A famous baseball happening occurred when Brooklyn Dodgers’ manager Leo Durocher’s took away smokes given to 16-year-old Tommy Brown after Brown hit a home run in 1945 because Durocher said that Brown was too young to smoke.
A quick search of the internet shows players smoking and chewing on smokeless tobacco. TV directors seemed fascinated and always zeroed in on players when they disgustingly spit out the chew.
Now a new contrivance, online in-game gambling, also harmful to viewers, has struck sports viewers.
Already permitted during baseball telecasts, here comes football. According to a story in the August 21-22 Wall Street Journal, “The upcoming football season will be a critical time for online gambling companies.” The article continued, “This season, the NFL for the first time is allowing sports-gambling companies to advertise during games. Up to six ad slots a game will be open to seven league-approved betting companies.”
Advertising Age reported, “As with cannabis, there are no national advertising standards for sports betting companies or federal agencies in charge of monitoring their marketing activities (unlike pharmaceutical and credit card ads, which are regulated by the FTC). All sports betting practices, including marketing and advertising, are regulated by the individual gaming commissions in each state.”
The article further reported that states “forbid targeting ads to problem gamblers and marketing to under-age individuals (either under 18 or 21, depending on the state),” an impossible goal considering the make-up of TV sports events viewers.
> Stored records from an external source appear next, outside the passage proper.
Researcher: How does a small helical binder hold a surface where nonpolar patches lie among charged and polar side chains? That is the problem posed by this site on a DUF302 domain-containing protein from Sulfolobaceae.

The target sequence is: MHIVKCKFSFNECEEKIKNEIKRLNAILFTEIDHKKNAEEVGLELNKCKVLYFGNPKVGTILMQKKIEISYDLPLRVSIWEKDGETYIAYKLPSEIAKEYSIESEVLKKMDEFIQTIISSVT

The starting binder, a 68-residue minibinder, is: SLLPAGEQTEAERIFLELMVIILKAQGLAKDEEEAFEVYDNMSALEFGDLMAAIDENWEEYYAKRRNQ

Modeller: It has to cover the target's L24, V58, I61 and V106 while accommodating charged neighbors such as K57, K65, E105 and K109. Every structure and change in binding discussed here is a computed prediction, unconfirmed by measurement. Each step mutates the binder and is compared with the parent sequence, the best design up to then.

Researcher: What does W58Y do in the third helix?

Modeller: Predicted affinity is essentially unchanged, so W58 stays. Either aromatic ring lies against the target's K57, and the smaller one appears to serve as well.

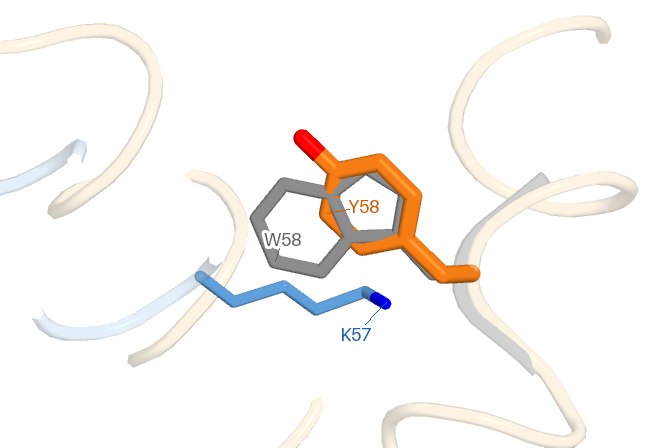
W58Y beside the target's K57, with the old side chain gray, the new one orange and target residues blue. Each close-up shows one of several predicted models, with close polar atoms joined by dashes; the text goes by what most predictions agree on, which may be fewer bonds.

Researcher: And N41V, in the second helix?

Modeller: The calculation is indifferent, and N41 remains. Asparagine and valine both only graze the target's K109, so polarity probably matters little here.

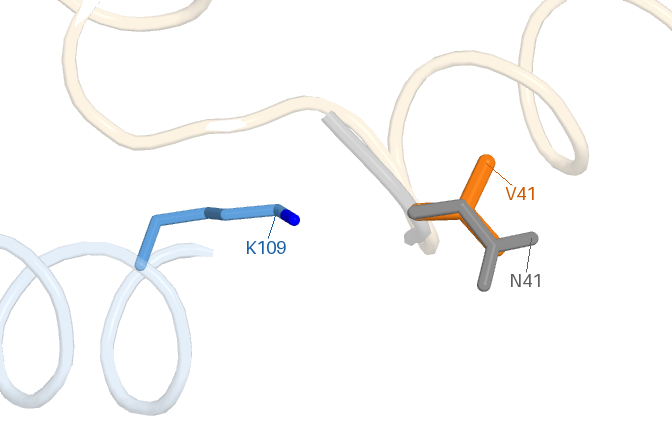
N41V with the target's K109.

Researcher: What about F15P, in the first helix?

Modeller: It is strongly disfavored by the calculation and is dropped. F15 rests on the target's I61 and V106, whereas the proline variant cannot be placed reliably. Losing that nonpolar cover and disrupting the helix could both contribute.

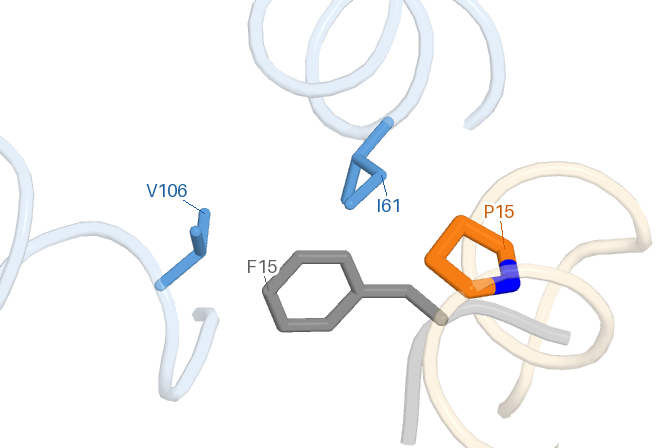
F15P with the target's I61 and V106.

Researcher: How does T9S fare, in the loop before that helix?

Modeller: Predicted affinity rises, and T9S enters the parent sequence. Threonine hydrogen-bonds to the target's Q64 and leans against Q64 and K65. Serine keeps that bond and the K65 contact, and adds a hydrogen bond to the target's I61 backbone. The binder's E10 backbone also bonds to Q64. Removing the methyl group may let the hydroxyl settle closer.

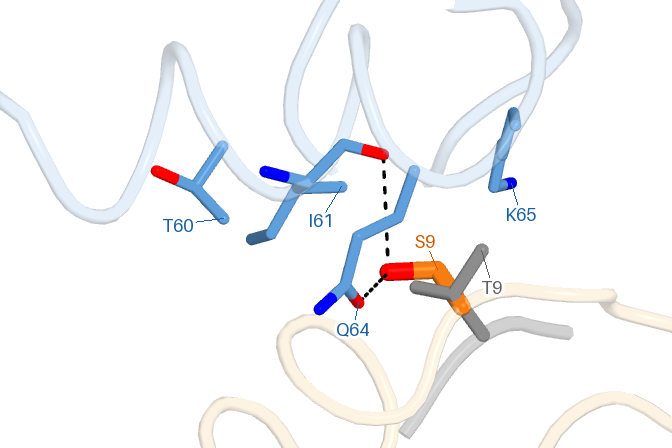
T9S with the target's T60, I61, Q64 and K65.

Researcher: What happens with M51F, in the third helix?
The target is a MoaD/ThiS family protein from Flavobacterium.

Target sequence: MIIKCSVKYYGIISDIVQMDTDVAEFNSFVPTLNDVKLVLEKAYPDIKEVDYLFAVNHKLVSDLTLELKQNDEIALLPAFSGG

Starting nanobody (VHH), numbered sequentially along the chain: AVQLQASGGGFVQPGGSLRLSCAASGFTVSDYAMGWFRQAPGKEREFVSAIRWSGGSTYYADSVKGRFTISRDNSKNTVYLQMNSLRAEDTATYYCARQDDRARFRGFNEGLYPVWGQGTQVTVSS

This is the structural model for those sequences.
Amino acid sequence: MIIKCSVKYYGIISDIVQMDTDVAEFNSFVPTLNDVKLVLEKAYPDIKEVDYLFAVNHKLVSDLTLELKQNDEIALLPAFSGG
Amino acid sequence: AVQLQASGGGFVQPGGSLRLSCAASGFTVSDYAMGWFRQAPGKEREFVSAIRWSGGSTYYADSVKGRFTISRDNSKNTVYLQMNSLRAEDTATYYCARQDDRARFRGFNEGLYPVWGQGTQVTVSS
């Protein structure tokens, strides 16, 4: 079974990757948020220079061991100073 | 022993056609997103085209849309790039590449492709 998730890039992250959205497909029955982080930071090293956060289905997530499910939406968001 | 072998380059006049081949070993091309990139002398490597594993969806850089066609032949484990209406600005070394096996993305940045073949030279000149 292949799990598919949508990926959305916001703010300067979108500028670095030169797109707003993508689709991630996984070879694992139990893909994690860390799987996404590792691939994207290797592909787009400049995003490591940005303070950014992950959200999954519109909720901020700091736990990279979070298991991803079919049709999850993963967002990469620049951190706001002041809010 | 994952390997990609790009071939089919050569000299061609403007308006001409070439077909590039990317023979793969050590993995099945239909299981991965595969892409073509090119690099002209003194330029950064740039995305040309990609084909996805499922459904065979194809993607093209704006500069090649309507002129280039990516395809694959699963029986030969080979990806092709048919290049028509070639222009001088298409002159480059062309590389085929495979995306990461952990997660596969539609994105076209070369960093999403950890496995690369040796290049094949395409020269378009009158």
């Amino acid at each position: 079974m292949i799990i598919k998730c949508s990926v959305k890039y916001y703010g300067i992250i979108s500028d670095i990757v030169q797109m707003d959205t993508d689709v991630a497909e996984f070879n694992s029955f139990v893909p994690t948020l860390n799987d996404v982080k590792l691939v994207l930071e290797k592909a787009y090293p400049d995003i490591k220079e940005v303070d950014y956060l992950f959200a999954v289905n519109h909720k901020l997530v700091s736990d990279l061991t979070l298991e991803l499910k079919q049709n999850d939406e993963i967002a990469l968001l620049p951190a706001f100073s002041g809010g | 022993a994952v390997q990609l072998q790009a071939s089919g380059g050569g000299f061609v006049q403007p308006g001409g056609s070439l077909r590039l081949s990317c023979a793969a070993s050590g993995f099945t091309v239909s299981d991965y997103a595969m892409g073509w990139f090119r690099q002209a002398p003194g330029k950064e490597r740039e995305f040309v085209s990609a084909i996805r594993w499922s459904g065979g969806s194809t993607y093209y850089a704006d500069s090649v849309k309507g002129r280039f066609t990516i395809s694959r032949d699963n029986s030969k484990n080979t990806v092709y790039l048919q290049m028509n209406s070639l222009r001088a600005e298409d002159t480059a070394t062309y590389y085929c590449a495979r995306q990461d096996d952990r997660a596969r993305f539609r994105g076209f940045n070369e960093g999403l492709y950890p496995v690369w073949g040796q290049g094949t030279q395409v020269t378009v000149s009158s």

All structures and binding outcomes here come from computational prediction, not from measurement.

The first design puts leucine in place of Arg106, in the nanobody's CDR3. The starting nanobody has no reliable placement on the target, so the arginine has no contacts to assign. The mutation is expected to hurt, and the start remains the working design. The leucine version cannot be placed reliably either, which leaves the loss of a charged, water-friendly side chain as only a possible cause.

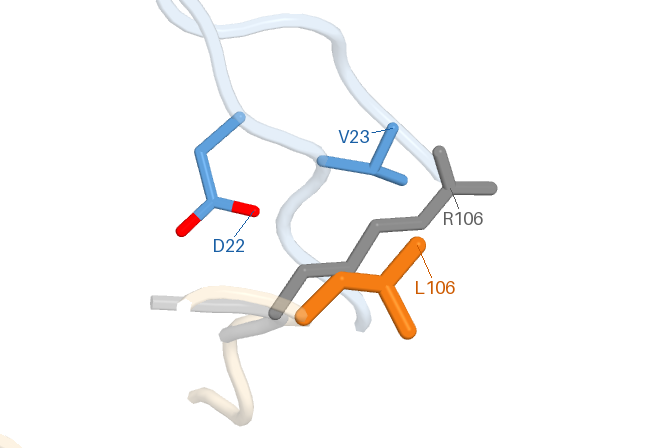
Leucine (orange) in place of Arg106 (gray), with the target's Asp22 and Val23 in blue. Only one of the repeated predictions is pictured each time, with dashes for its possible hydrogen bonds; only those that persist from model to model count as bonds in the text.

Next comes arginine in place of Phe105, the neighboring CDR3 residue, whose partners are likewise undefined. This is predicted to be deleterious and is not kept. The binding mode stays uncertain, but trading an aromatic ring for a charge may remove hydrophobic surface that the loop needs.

A 2018 Journal of Public Health Research study concluded, “Alcohol brands with youth-appealing advertising are consumed more often by youth than adults, indicating that these ads may be more persuasive to relatively younger audiences, and that youth are not simply mirroring adult consumption patterns in their choice of brands. Future research should consider the content of alcohol advertising when testing marketing effects on youth drinking, and surveillance efforts might focus on brands popular among youth.”
In addition to baseball and football, professional basketball is also eager to gobble up part of the online betting bonanza pie as is pro hockey. “It’s pretty simple – just look around the world to see where betting is legal,” Dallas Mavericks owner Mark Cuban told Bleacher Report some years ago. “That’s what we will be doing, and then as technology gets better, we will invent new things. Something that is also important: The NBA is in more countries where betting is legal than where it is not.”
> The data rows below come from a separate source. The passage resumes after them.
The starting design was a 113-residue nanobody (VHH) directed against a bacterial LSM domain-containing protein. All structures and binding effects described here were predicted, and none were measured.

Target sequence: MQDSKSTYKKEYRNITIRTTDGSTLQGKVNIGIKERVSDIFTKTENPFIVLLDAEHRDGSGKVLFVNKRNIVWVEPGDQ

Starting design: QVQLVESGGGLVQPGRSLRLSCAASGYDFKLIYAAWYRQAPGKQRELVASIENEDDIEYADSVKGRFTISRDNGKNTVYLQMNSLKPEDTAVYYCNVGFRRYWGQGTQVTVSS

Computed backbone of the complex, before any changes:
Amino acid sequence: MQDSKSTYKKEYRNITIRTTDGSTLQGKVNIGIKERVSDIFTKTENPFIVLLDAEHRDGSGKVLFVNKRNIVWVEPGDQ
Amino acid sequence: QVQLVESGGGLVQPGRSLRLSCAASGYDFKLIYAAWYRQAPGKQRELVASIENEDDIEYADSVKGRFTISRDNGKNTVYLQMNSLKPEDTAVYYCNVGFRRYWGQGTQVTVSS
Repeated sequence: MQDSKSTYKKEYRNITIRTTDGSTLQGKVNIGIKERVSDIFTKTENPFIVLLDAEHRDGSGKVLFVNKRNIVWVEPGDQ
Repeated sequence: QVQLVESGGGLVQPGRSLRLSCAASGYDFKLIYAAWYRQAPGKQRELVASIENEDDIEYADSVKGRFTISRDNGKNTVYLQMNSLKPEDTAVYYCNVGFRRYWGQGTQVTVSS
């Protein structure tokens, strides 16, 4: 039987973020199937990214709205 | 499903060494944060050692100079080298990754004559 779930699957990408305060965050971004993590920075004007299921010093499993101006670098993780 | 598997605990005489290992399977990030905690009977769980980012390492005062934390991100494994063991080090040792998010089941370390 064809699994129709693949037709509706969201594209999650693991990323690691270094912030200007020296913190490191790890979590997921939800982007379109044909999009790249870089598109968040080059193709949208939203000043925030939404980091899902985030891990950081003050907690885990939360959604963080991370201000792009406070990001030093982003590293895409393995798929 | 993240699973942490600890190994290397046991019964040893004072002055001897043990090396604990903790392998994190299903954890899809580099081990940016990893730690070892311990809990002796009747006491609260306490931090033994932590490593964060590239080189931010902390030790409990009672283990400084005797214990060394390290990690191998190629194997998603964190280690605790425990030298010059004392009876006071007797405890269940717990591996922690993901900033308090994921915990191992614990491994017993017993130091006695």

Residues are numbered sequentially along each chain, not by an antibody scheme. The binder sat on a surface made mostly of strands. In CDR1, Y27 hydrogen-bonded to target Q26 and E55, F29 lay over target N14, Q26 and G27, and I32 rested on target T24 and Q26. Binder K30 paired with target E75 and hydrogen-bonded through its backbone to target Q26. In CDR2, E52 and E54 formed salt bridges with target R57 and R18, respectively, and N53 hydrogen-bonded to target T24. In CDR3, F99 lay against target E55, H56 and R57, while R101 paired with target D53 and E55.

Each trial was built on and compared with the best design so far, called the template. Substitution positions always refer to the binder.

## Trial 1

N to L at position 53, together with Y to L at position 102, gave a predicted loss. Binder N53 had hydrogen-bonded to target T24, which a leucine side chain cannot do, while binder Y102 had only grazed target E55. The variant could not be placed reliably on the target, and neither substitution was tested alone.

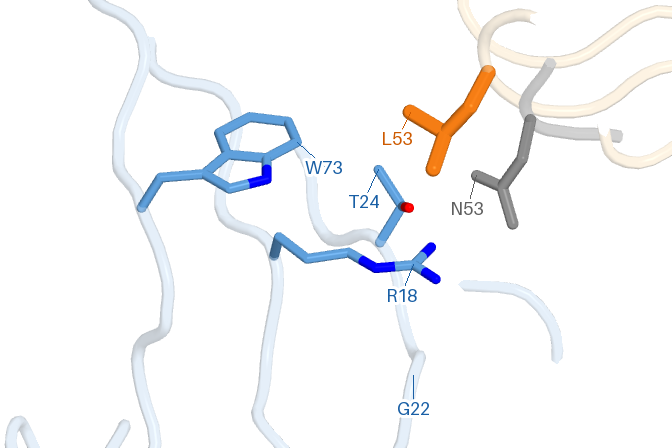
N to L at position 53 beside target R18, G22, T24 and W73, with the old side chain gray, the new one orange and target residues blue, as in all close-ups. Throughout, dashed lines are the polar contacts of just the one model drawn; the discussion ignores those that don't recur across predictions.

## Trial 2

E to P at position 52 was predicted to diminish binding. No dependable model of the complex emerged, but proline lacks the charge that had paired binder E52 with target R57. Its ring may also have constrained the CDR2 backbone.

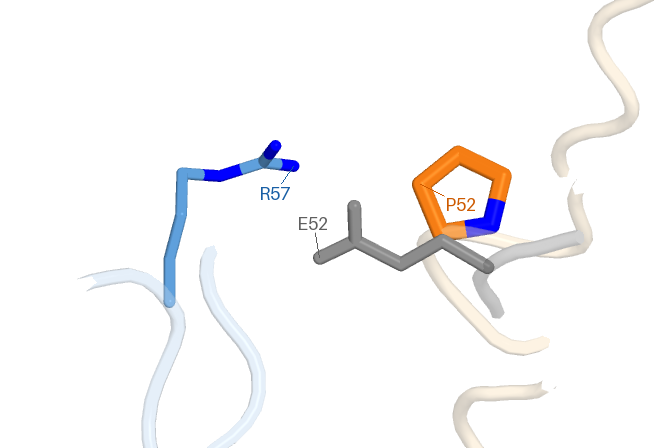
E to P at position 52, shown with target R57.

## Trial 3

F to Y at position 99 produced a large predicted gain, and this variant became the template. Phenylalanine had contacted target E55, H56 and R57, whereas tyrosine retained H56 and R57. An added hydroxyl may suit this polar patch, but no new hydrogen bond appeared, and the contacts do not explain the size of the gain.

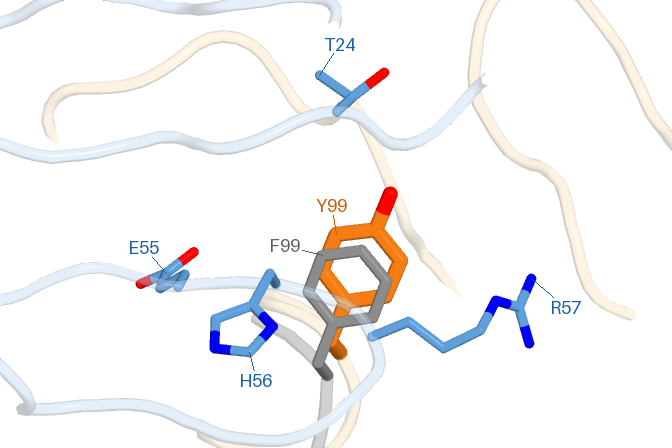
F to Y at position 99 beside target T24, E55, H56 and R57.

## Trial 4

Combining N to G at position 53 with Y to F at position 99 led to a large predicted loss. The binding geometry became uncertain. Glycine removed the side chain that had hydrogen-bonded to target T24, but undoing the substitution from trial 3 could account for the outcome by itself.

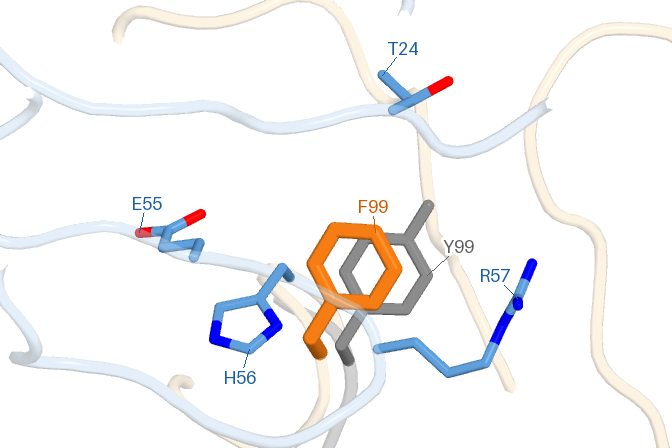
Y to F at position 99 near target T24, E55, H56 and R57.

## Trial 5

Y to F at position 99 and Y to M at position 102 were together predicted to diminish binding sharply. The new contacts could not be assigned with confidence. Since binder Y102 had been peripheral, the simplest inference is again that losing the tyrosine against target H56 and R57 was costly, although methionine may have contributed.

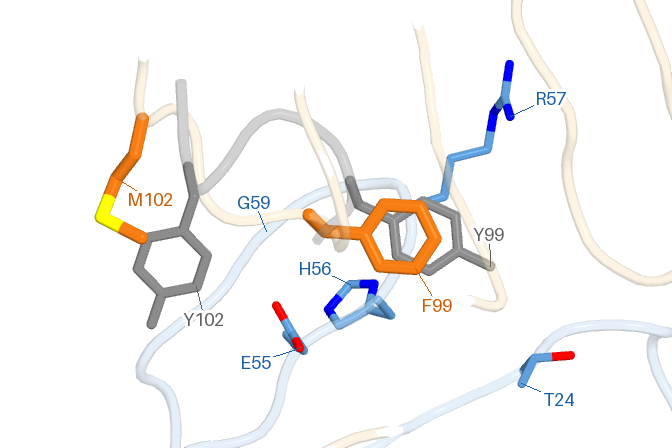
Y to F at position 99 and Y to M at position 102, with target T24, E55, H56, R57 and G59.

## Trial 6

So folks, now that the National Football League is permitting sports betting companies to advertise during games, be prepared for an avalanche of “bet responsibly” to join those “drink responsibly” tag lines on commercials that are detrimental to your well-being while watching the sporting event of your choice on TV. And be certain to tell your teenager to pay no attention to the alcoholic and gambling commercials because they’re not meant for them.
And in less than six months, when NBC televises the Beijing 2022 Winter Olympics, one of the most important sports stories might not be about who ran faster, jumped higher or who is stronger, but how many years before the IOC follows other professional sports entities and permits betting on its events.
I’m willing to place more than a few shekels that privately the TV and sports executives who permit drinking and betting commercials on their telecasts, hope their youngsters aren’t influenced by them, because, to paraphrase the old sportswriter credo (if it’s not on the playing field, it’s not a sports story), “as long as the drinking and betting commercials doesn’t affect my family it’s okay with me.”